◆ **EXTRACTED RECORDS**
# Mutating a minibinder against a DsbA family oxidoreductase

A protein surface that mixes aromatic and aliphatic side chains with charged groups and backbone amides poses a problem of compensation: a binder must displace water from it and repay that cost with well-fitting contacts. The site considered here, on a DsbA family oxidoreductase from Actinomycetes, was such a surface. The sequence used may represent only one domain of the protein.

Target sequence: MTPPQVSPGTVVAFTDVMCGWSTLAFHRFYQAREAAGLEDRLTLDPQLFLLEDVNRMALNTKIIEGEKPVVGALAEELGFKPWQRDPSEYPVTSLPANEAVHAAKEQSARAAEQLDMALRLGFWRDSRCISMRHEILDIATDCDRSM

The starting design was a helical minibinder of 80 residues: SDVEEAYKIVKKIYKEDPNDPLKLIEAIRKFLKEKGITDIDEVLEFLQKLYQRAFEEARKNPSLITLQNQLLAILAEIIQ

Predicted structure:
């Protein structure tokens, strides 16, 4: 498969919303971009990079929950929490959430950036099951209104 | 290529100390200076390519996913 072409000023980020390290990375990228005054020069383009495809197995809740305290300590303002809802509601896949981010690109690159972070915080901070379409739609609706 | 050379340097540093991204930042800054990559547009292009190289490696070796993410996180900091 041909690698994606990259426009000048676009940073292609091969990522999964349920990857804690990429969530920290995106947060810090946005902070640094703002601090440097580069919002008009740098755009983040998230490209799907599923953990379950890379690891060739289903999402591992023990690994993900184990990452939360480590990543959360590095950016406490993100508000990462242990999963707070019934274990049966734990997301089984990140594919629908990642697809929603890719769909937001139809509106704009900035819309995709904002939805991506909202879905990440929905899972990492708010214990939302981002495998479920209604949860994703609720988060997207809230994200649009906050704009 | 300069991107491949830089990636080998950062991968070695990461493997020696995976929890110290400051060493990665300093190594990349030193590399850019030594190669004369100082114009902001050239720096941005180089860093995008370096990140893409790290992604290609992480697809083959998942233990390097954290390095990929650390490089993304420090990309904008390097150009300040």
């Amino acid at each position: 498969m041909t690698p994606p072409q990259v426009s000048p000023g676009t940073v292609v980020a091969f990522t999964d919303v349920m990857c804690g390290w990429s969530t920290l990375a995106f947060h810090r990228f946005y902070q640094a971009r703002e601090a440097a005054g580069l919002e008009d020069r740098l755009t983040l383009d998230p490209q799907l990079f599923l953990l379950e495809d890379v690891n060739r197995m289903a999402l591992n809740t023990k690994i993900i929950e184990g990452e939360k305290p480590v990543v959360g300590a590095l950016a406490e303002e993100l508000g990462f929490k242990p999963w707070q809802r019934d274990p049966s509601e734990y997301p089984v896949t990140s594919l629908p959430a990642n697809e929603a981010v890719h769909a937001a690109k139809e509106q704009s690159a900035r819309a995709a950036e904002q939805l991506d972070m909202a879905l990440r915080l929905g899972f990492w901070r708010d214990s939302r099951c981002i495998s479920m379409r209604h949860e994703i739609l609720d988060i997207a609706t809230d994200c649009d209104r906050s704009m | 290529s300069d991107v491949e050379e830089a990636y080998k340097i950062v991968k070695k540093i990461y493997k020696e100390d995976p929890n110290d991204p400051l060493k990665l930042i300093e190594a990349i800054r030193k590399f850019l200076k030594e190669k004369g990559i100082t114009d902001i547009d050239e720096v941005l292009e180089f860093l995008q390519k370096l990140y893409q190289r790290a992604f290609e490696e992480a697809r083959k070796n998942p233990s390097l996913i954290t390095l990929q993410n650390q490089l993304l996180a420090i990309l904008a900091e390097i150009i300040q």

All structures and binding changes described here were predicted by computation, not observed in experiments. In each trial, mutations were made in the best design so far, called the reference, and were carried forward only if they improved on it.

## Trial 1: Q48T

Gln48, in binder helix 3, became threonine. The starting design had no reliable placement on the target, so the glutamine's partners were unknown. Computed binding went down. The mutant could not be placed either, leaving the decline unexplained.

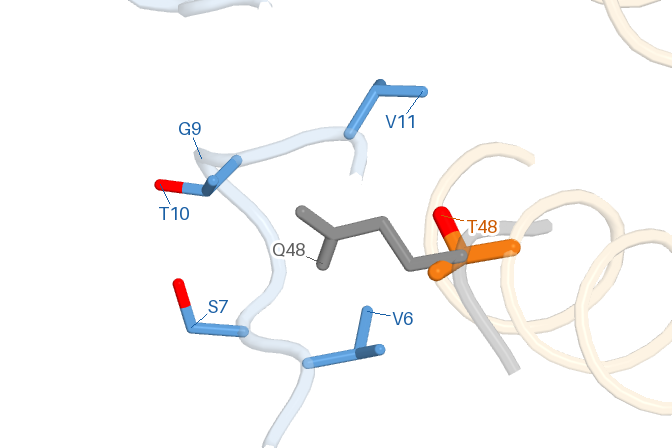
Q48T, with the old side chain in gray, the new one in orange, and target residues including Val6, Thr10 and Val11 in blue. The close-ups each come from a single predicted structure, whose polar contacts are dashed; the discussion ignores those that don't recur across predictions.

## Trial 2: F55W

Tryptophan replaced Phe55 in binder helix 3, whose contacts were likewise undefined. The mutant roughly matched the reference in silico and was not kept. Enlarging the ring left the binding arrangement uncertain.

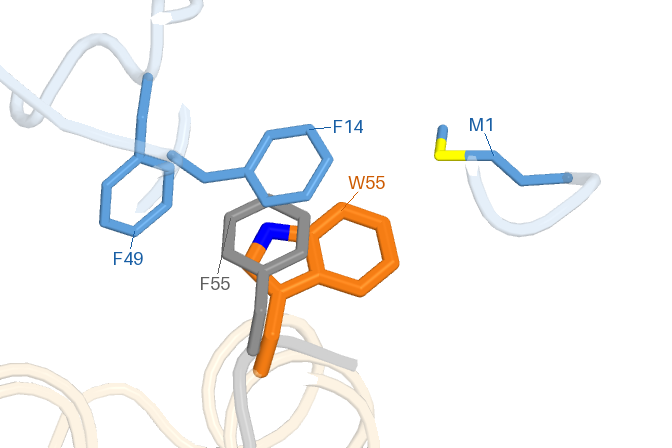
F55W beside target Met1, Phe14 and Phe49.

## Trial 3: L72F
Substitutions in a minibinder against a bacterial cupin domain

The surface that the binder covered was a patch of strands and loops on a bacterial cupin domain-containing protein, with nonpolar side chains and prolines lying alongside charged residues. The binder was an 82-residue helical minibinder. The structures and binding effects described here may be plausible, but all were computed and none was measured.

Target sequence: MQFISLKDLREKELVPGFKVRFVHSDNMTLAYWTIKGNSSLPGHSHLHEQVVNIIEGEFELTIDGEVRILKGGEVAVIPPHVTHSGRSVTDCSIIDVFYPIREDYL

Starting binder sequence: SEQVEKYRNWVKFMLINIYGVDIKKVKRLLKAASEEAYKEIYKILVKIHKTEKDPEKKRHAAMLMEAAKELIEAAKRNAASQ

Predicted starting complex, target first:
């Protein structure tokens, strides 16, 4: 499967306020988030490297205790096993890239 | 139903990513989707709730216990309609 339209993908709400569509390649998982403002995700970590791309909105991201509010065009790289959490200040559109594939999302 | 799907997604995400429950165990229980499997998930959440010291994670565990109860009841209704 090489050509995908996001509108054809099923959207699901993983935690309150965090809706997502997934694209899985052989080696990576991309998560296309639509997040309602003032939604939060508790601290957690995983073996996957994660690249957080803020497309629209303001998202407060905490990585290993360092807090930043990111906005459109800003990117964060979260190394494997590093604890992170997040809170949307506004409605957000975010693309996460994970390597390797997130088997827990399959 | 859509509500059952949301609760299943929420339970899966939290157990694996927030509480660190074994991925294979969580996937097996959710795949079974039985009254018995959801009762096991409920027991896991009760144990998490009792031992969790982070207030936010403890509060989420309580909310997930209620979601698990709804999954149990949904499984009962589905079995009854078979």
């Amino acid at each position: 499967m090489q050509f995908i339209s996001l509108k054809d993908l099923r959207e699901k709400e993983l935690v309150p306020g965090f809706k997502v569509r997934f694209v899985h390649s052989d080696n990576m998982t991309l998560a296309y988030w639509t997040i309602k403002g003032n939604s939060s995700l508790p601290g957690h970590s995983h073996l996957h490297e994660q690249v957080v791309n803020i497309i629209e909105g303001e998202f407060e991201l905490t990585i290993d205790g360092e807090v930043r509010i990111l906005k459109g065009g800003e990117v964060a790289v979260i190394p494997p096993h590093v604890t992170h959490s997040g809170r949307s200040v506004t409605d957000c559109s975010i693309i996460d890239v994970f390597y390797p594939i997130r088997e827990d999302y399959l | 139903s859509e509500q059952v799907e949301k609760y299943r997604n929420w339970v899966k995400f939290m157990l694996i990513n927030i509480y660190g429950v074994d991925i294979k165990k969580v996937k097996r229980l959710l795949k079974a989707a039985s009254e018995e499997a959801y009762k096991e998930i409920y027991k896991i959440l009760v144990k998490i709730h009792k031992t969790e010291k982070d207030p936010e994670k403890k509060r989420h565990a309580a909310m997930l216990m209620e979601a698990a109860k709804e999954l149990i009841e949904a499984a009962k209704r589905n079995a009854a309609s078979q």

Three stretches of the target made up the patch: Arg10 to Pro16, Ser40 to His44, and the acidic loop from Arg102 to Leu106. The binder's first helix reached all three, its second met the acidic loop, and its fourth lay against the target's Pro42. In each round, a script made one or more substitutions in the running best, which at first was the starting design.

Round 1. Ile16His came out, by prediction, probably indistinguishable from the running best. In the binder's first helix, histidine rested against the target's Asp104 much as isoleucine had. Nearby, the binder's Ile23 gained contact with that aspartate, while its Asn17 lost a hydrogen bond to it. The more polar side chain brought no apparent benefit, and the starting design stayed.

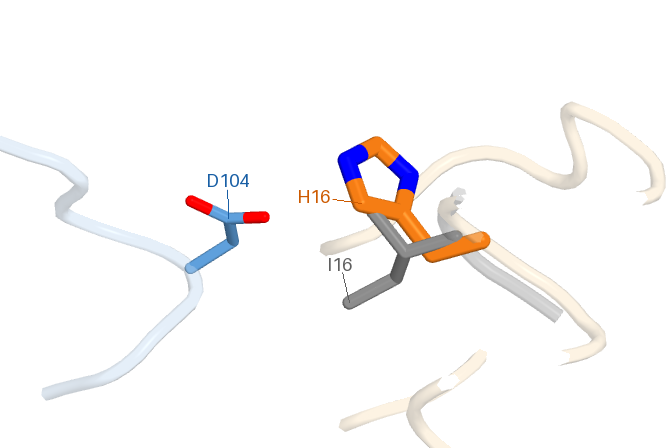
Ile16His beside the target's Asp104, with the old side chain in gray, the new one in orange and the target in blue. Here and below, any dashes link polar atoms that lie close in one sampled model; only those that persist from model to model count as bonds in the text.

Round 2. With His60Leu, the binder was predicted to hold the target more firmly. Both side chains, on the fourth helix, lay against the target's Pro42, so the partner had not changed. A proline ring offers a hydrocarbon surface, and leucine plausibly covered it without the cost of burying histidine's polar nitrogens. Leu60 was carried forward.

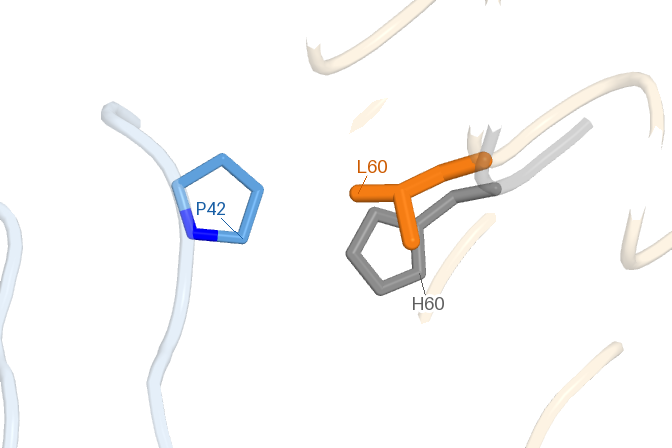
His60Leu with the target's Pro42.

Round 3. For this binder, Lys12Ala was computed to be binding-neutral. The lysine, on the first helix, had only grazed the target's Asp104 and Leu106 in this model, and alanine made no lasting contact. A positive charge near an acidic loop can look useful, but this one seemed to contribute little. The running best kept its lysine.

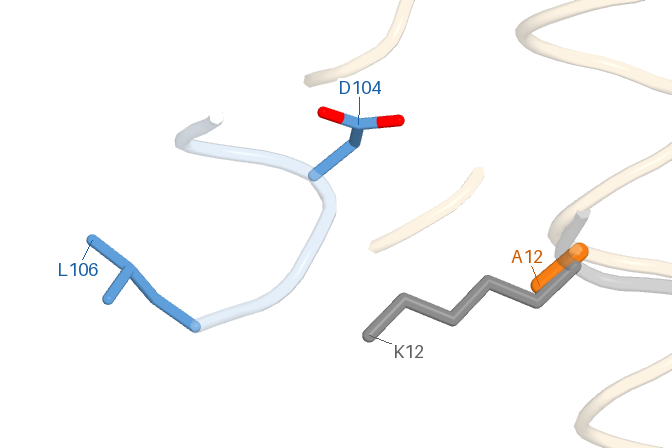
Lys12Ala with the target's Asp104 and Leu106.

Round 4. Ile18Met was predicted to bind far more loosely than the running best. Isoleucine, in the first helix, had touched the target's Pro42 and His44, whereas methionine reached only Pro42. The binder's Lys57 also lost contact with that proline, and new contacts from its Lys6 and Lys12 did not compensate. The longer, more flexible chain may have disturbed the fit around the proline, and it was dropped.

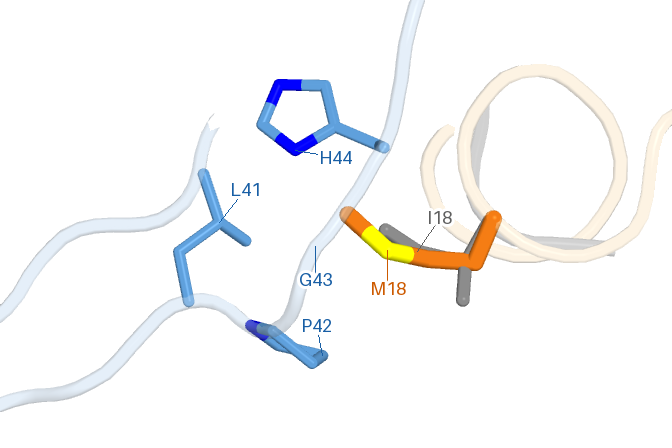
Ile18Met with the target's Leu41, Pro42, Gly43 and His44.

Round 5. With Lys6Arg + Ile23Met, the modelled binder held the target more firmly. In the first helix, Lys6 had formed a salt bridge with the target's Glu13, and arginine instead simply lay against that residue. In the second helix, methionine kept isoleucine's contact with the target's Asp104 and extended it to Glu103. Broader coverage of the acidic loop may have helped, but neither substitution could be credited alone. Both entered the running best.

◆ **DESCRIPTION OF THE TASK**
Set down word for word the lines above from the one with "Round 2. With" up to and including the one with "Lys12Ala with the target's Asp104 and Leu106.". Omit every picture.

◆ **TASK OUTPUT**
Round 2. With His60Leu, the binder was predicted to hold the target more firmly. Both side chains, on the fourth helix, lay against the target's Pro42, so the partner had not changed. A proline ring offers a hydrocarbon surface, and leucine plausibly covered it without the cost of burying histidine's polar nitrogens. Leu60 was carried forward.

His60Leu with the target's Pro42.

Round 3. For this binder, Lys12Ala was computed to be binding-neutral. The lysine, on the first helix, had only grazed the target's Asp104 and Leu106 in this model, and alanine made no lasting contact. A positive charge near an acidic loop can look useful, but this one seemed to contribute little. The running best kept its lysine.

Lys12Ala with the target's Asp104 and Leu106.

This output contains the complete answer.